A WTF pareceria, após o rebaixamento do teto, a uma grande caixa de sapatos. Sem as outra áreas livres, o espaço reduzia-se a 180 m². Talvez coubesse, de acordo com o padrão internacional de ocupação ideal, de 4 pessoas por m², no máximo, em torno de 720 seres humanos. Os donos disseram que poriam um aviso com a lotação máxima de 1000 fregueses, mas duvidavam que a casa mantivesse um público muito superior a 500 frequentadores. Enquanto conversavam com Waldo, trocavam ideias entre si de como atrair uma maior afluência. Ele chegou a ouvir a proposta de uma noite que se chamaria “Colação”, já que o mote seria que todos estariam tão próximos uns dos outros que seria uma imensa colagem de corpos. Ouviu também a armação de uma estratégia – caso alguém reclamasse da massiva aglomeração, responderiam que a intenção era exatamente aquela – unir as pessoas fisicamente. Os jovens, principalmente aqueles que tinham dificuldade em aproximar-se uns dos outros, adorariam – completaram.  Logo após, ouviu uma risada entremeada por cumprimentos, em que os donos se elogiavam mutualmente por tamanha esperteza. Waldo sentiu um pequeno tremor.

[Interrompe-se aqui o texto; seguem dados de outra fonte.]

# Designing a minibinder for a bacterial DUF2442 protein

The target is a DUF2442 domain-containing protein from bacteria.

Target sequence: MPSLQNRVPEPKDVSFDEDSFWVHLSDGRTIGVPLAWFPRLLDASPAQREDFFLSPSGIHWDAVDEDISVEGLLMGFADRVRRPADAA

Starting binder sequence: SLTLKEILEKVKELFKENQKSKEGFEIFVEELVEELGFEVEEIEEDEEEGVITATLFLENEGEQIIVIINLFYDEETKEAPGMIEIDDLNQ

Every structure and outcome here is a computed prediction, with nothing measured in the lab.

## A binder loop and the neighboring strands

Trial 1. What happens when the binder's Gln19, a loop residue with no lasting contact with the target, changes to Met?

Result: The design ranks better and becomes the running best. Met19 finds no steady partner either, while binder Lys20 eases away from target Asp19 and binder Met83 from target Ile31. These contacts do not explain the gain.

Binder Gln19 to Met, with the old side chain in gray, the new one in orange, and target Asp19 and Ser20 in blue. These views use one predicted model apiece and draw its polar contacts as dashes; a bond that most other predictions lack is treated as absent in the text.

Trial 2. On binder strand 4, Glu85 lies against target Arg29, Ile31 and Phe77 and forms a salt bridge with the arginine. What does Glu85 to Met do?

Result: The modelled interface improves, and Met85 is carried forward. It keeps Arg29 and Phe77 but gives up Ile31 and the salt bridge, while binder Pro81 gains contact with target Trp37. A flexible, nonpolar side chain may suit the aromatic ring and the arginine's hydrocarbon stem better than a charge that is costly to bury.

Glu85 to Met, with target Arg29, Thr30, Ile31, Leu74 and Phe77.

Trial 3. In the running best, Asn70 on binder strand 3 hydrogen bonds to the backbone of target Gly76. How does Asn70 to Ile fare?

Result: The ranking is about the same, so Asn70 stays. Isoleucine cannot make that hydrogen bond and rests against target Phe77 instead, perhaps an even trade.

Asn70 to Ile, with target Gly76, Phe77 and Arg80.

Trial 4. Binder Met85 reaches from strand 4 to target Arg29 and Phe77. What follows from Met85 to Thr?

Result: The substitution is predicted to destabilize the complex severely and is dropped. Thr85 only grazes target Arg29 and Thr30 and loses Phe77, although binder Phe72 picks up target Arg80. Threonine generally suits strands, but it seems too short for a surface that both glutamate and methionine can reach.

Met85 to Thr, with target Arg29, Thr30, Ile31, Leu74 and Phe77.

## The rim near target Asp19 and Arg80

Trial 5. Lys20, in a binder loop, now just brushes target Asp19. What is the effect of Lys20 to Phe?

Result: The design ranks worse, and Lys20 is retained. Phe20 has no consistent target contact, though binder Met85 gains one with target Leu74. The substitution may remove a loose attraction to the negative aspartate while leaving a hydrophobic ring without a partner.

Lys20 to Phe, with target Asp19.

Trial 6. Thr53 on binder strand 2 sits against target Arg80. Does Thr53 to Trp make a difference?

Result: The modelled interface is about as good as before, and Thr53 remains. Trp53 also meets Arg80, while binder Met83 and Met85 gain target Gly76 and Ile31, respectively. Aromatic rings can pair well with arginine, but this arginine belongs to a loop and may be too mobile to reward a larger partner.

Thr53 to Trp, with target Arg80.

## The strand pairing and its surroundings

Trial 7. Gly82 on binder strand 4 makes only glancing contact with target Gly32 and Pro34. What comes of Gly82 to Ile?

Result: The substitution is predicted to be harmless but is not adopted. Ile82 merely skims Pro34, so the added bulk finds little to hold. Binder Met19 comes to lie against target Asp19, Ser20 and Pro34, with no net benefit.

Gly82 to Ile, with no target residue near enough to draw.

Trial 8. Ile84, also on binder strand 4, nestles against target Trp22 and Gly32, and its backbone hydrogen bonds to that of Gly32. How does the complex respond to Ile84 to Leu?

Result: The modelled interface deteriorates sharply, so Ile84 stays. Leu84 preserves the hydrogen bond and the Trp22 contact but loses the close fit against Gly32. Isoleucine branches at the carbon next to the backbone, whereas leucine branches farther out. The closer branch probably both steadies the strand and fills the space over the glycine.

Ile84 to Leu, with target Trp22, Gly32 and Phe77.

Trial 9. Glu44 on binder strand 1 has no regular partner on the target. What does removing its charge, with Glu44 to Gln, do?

Na verdade, Waldo já havia visto essa estratégia empregada em várias ocasiões, para diversos fins. Corria a solto pelos meios de comunicação a série de anúncios para a Copa do Mundo de 2014, em que acentuava o elogio do tumulto que causaria um evento de tamanho porte realizado sem a infraestrutura necessária para tal, já que não haveria remédio, tempo ou seriedade para resolver os problemas que seriam causados pelo enorme afluxo de pessoas, então. Com o passar do tempo, ele também já elaborara um perfil padrão das pessoas com que lidava. Elas sempre buscavam justificativas precárias para as suas tomadas de decisão igualmente duvidosas. Esse preconceito o aliviava de contra-argumentar certos critérios espúrios, o que o poupava de digladiar-se com o cliente, como já ocorrera no começo de sua atividade, resultando em perda de receita. Afinal, tinha muitas contas para pagar, como todo mundo. Aprendera a adaptar as preferências alheias ao escopo do projeto, mesmo que fosse contra as normas básicas de execução mais segura. Naquele caso específico, os seus contratantes disseram que o revestimento com tratamento anti-chama era muito caro, o que inviabilizaria o trabalho. Perguntaram se haveria alguma alternativa mais barata e Waldo disse que havia, mas que talvez fosse muito perigoso, caso houvesse alguma ocorrência, como um curto-circuito, explosão ou outro fator de risco de incêndio. Nesse caso, a fumaça produzida, argumentou, seria altamente tóxica e se espalharia em poucos minutos.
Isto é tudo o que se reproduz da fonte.